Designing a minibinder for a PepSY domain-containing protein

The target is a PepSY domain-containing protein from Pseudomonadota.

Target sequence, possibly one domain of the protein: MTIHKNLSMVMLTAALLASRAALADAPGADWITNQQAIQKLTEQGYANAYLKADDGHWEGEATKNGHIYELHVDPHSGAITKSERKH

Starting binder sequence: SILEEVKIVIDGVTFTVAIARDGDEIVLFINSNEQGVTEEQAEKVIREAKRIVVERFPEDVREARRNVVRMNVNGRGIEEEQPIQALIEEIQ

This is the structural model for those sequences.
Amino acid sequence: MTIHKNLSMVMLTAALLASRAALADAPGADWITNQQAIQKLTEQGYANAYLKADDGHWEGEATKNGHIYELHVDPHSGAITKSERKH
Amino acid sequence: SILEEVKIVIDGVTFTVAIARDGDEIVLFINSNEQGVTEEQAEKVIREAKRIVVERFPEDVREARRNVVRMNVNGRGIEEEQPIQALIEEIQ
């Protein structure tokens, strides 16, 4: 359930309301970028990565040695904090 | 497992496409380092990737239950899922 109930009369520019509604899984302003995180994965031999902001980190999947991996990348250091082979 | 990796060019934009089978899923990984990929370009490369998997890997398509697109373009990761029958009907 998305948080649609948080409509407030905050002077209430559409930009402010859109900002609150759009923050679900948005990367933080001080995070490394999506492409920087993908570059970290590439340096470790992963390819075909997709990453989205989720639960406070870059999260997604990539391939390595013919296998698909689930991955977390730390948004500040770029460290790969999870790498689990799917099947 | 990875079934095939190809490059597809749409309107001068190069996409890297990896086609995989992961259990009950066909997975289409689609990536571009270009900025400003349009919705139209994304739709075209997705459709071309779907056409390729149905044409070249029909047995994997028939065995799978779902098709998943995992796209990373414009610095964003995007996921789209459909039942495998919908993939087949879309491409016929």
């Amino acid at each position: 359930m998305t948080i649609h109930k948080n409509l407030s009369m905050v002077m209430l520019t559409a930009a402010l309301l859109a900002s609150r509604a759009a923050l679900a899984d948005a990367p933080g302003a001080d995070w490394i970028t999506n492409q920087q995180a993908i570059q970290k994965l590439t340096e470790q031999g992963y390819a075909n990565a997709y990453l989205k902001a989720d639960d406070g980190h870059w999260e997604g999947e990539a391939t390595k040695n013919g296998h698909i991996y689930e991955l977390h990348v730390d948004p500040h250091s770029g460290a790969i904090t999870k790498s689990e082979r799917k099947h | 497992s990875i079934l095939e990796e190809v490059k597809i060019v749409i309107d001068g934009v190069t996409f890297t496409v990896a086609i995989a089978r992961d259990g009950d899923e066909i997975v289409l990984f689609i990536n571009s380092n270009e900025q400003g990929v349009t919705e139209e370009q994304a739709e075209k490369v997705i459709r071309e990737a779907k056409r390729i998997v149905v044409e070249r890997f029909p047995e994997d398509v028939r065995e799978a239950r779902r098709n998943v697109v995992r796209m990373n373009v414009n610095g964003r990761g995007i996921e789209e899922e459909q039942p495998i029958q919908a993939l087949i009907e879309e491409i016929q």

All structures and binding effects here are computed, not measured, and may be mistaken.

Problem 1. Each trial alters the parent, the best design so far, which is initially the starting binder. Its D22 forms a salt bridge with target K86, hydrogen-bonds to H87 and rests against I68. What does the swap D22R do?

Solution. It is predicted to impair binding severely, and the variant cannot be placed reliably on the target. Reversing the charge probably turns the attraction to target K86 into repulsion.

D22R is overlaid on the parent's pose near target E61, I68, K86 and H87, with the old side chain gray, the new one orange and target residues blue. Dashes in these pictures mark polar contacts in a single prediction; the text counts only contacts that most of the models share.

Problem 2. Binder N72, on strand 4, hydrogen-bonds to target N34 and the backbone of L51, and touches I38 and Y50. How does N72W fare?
* * *
■ Goal of the exercise ■
Which lines of the records contain the word "PepSY"? Copy each of them.

■ Answer for the task ■
Designing a minibinder for a PepSY domain-containing protein
The target is a PepSY domain-containing protein from Pseudomonadota.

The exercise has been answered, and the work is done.